::: EXTRACTED MATERIAL
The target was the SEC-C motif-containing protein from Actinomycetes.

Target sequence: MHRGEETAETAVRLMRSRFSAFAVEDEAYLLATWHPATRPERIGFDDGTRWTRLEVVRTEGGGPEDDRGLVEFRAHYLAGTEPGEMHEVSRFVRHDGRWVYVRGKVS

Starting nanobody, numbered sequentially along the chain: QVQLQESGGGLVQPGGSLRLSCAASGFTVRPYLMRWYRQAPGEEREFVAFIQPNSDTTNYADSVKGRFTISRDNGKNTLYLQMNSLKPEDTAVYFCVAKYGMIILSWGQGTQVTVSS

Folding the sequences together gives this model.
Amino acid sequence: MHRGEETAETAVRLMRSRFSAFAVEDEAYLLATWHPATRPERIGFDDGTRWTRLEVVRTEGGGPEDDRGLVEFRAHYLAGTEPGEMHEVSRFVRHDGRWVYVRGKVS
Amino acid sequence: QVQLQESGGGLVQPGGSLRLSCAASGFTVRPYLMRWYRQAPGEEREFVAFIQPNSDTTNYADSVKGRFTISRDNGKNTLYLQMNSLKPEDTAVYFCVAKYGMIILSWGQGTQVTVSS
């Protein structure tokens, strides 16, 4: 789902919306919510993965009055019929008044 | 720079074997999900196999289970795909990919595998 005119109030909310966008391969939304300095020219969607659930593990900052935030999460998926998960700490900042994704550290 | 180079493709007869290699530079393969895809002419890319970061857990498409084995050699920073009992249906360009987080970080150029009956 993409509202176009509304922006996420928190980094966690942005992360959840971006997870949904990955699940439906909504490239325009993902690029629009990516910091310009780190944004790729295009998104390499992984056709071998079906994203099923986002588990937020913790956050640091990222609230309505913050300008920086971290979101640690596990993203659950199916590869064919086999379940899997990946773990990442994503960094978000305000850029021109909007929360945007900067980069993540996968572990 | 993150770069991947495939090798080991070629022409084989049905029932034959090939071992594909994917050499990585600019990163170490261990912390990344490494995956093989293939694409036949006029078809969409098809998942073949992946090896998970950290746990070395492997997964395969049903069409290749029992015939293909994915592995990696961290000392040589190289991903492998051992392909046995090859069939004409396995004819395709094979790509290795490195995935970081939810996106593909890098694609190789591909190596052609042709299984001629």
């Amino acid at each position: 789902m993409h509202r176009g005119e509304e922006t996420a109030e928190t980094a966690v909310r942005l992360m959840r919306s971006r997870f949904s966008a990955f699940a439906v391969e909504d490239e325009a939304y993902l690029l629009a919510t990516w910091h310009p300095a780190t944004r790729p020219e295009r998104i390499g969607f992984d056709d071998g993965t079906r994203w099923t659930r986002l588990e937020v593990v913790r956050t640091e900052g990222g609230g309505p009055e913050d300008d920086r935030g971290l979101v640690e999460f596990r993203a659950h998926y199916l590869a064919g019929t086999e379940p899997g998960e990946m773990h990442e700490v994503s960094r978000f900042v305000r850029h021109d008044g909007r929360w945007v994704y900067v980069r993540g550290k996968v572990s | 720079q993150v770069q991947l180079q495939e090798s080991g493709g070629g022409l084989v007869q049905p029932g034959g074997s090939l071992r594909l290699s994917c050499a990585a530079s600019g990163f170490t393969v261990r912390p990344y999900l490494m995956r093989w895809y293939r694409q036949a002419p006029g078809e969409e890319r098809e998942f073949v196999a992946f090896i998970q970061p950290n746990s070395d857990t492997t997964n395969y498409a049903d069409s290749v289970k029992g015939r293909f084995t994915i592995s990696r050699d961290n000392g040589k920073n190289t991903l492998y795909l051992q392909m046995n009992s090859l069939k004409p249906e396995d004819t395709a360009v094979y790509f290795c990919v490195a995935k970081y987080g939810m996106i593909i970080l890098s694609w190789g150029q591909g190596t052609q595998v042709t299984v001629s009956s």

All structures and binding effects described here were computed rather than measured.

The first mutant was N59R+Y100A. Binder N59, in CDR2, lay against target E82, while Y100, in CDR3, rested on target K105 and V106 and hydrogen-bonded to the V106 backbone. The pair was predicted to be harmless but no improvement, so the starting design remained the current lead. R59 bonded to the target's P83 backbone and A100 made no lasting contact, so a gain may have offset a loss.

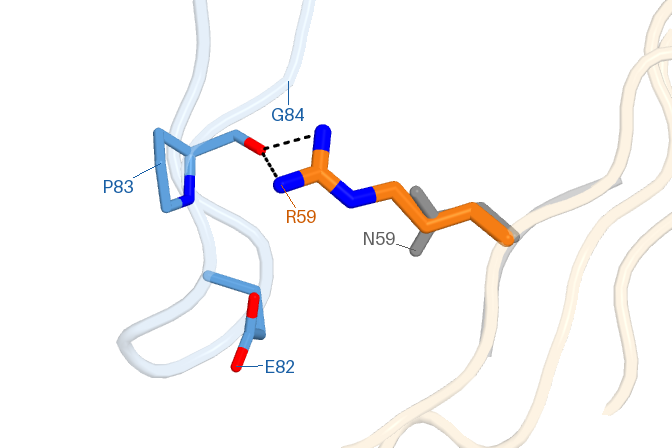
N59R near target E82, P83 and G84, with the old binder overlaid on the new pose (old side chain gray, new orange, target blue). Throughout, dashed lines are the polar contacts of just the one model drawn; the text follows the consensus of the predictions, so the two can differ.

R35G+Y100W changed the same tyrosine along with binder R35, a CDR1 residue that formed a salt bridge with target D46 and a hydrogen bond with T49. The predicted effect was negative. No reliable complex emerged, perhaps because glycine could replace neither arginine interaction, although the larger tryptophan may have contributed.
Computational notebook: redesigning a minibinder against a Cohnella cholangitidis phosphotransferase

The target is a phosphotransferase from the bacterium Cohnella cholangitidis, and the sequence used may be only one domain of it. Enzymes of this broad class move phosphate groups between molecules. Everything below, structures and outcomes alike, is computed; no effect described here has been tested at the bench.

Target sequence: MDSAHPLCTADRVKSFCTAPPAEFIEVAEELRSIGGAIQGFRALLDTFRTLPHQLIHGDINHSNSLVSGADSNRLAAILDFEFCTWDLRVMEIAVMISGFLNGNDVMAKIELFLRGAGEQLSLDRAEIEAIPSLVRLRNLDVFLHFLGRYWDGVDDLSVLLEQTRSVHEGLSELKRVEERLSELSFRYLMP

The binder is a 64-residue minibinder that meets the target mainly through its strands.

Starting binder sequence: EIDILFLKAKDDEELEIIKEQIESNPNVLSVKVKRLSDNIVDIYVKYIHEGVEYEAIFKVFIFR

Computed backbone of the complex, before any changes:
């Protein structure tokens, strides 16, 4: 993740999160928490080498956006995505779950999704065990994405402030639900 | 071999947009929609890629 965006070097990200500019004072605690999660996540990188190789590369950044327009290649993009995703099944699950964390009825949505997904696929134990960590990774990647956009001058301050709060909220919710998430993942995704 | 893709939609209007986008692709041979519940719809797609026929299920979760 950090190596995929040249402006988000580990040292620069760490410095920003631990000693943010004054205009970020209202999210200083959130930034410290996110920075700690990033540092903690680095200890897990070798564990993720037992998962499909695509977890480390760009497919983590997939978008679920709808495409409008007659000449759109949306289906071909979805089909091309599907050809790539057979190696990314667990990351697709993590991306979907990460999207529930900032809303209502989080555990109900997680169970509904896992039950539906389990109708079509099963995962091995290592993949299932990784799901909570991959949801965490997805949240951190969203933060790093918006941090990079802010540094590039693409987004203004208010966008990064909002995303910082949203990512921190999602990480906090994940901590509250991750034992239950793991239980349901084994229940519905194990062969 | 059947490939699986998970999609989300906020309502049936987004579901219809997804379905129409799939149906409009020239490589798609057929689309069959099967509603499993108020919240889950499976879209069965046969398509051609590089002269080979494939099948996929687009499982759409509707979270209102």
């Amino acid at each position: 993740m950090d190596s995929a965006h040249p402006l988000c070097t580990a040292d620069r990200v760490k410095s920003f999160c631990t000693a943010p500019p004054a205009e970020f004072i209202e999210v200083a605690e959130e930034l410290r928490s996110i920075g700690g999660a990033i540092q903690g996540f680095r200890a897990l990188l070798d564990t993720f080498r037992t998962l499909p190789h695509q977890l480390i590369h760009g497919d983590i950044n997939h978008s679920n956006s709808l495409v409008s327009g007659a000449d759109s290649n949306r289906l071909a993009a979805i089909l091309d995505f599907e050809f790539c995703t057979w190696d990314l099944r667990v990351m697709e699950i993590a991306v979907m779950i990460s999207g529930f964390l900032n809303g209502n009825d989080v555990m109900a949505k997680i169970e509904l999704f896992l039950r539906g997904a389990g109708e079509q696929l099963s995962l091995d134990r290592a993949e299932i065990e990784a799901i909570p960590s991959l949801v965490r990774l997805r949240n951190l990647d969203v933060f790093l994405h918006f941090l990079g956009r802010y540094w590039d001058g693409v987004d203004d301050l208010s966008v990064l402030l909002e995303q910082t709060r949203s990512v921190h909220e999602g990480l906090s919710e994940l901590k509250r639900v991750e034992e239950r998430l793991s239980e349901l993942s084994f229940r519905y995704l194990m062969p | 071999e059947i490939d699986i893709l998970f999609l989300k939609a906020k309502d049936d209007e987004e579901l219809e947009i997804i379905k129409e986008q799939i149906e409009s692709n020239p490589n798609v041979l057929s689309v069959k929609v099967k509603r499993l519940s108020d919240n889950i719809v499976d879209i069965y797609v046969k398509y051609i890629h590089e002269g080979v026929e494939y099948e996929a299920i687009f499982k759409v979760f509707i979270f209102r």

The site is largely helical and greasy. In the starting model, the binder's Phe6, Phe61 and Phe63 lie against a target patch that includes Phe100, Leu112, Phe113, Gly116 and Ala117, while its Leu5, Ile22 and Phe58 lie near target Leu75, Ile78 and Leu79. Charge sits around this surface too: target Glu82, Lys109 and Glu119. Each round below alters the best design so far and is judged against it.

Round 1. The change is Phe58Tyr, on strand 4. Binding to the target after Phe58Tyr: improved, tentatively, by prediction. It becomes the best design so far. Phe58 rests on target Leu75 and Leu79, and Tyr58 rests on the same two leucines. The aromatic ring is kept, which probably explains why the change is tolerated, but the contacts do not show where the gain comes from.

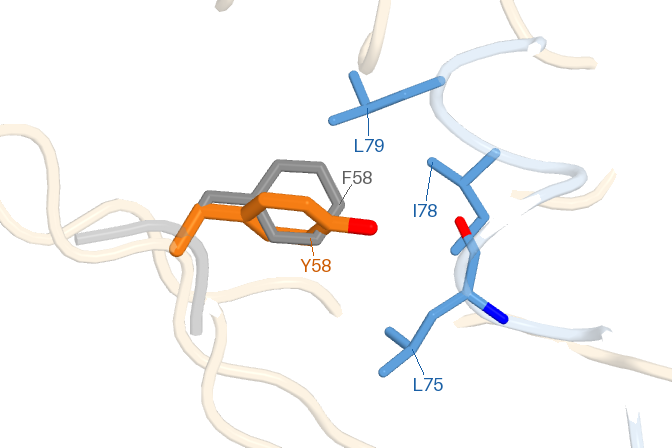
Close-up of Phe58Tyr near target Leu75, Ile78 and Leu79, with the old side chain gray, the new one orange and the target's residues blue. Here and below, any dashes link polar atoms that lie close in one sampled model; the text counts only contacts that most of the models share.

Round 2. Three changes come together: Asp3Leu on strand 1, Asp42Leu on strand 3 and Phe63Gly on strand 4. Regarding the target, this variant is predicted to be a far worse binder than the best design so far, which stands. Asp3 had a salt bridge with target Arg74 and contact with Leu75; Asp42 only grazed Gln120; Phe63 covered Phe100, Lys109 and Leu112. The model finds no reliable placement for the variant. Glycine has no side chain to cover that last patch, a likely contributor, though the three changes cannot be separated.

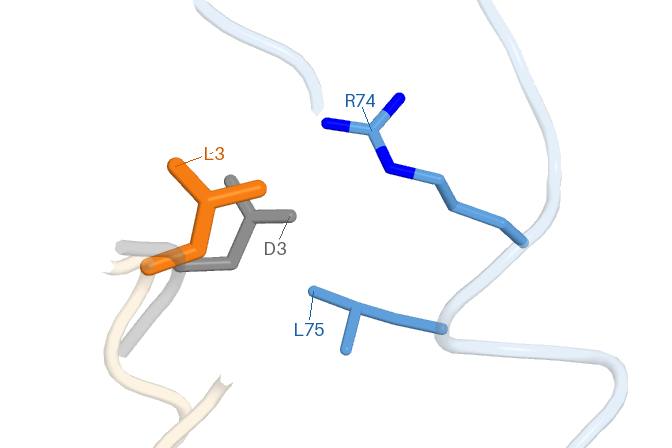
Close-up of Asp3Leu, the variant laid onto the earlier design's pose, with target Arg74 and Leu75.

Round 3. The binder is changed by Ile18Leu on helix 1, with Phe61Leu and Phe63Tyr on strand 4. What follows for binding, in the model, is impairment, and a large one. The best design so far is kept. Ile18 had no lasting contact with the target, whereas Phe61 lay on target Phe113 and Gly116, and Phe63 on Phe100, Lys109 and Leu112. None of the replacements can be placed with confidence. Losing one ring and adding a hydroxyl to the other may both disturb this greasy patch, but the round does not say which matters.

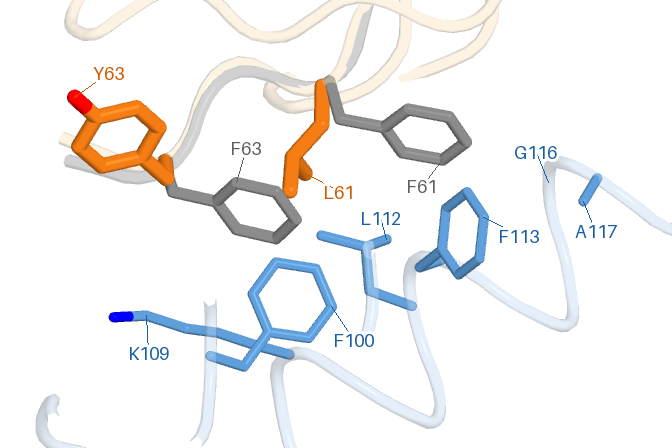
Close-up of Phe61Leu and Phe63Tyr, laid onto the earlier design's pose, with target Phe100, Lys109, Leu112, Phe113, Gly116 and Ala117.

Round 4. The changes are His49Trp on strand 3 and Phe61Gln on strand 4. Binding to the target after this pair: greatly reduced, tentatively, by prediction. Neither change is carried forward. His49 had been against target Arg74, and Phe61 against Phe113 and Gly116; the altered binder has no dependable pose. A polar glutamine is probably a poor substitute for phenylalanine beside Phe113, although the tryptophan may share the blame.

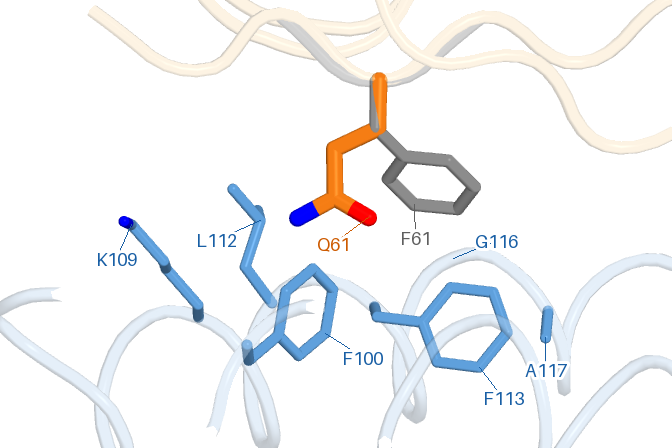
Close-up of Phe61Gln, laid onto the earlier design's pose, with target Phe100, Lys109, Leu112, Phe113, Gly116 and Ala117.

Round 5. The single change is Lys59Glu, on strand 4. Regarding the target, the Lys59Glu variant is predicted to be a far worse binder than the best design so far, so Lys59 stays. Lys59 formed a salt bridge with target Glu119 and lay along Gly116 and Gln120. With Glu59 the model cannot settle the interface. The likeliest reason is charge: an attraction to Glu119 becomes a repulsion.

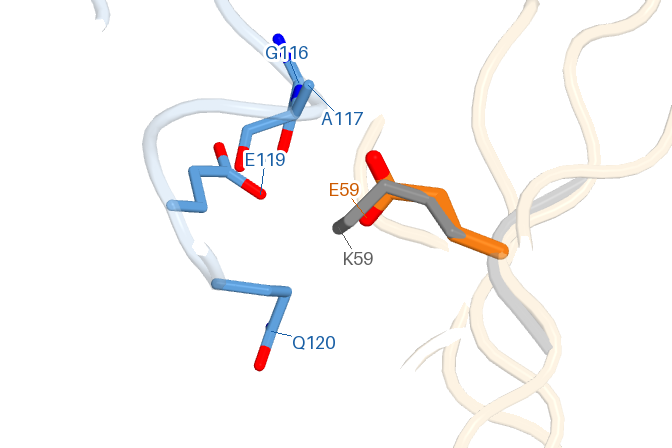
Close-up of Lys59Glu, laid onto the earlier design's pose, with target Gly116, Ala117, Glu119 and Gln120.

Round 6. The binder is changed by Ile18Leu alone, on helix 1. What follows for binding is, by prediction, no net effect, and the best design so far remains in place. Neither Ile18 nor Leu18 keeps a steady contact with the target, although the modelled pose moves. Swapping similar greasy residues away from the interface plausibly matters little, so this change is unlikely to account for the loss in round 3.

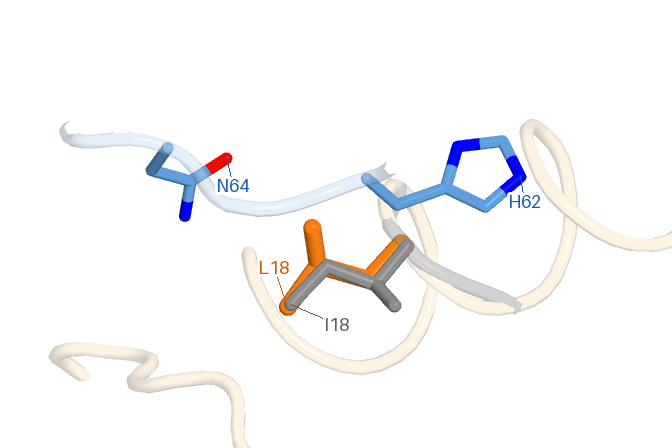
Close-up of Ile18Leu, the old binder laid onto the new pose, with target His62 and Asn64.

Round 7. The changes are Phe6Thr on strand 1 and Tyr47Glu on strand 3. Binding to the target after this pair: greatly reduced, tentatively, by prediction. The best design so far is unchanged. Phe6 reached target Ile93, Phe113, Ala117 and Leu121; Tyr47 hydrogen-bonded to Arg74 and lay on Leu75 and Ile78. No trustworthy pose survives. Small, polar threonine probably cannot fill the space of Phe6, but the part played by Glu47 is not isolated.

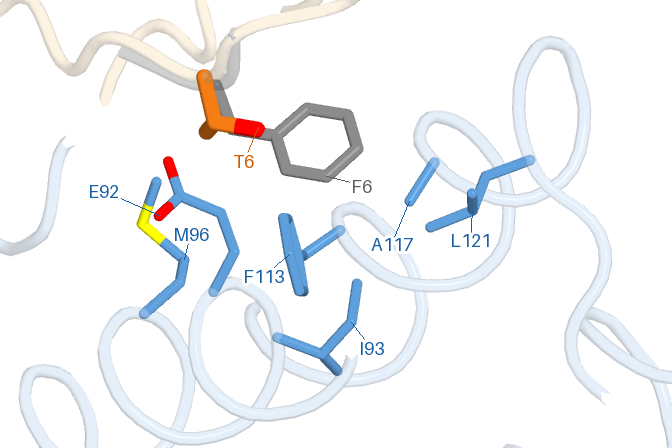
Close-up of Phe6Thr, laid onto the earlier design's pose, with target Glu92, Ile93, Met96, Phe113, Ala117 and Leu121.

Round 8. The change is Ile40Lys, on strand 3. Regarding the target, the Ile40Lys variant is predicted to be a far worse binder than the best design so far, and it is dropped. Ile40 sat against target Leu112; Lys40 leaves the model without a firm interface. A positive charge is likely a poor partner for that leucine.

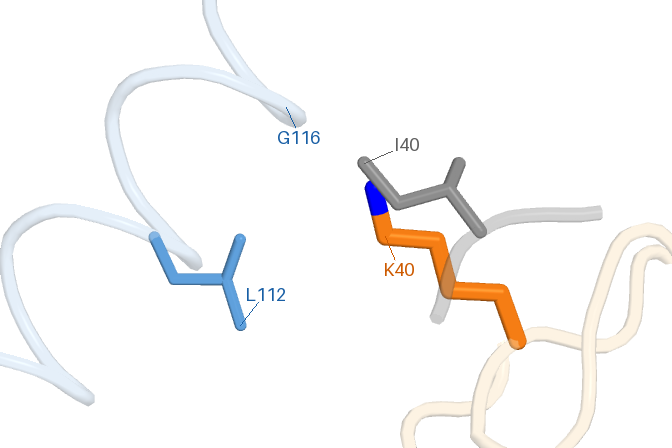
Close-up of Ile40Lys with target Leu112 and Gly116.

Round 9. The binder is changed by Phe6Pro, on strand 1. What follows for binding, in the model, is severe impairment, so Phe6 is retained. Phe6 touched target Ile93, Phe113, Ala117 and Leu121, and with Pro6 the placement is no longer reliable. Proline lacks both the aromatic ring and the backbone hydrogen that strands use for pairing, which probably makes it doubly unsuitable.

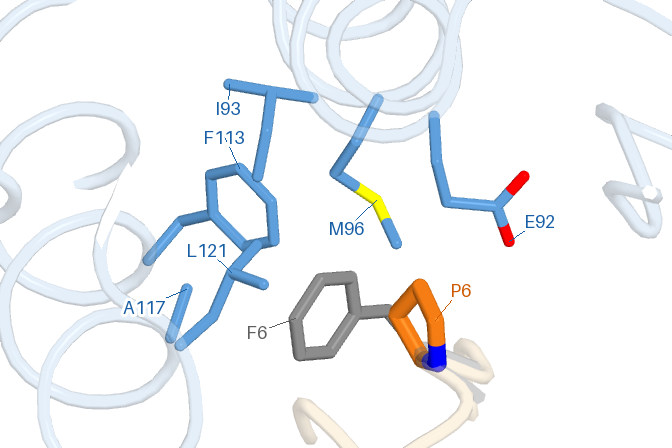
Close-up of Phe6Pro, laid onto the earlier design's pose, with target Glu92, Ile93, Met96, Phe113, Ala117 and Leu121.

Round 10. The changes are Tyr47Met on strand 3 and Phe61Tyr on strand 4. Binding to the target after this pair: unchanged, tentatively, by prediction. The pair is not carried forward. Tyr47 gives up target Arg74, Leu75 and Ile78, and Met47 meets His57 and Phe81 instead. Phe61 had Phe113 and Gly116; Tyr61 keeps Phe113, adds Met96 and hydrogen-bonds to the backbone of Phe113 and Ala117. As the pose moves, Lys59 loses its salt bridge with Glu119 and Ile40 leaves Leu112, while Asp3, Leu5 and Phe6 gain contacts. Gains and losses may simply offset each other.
::::::
**ABOUT THIS EXERCISE:** Would you print, exactly as written, every line above from the one holding "Computational notebook: redesigning" through the one holding "The binder is a", with both included and no other lines?

**RESPONSE TO THE EXERCISE:**
Computational notebook: redesigning a minibinder against a Cohnella cholangitidis phosphotransferase

The target is a phosphotransferase from the bacterium Cohnella cholangitidis, and the sequence used may be only one domain of it. Enzymes of this broad class move phosphate groups between molecules. Everything below, structures and outcomes alike, is computed; no effect described here has been tested at the bench.

Target sequence: MDSAHPLCTADRVKSFCTAPPAEFIEVAEELRSIGGAIQGFRALLDTFRTLPHQLIHGDINHSNSLVSGADSNRLAAILDFEFCTWDLRVMEIAVMISGFLNGNDVMAKIELFLRGAGEQLSLDRAEIEAIPSLVRLRNLDVFLHFLGRYWDGVDDLSVLLEQTRSVHEGLSELKRVEERLSELSFRYLMP

The binder is a 64-residue minibinder that meets the target mainly through its strands.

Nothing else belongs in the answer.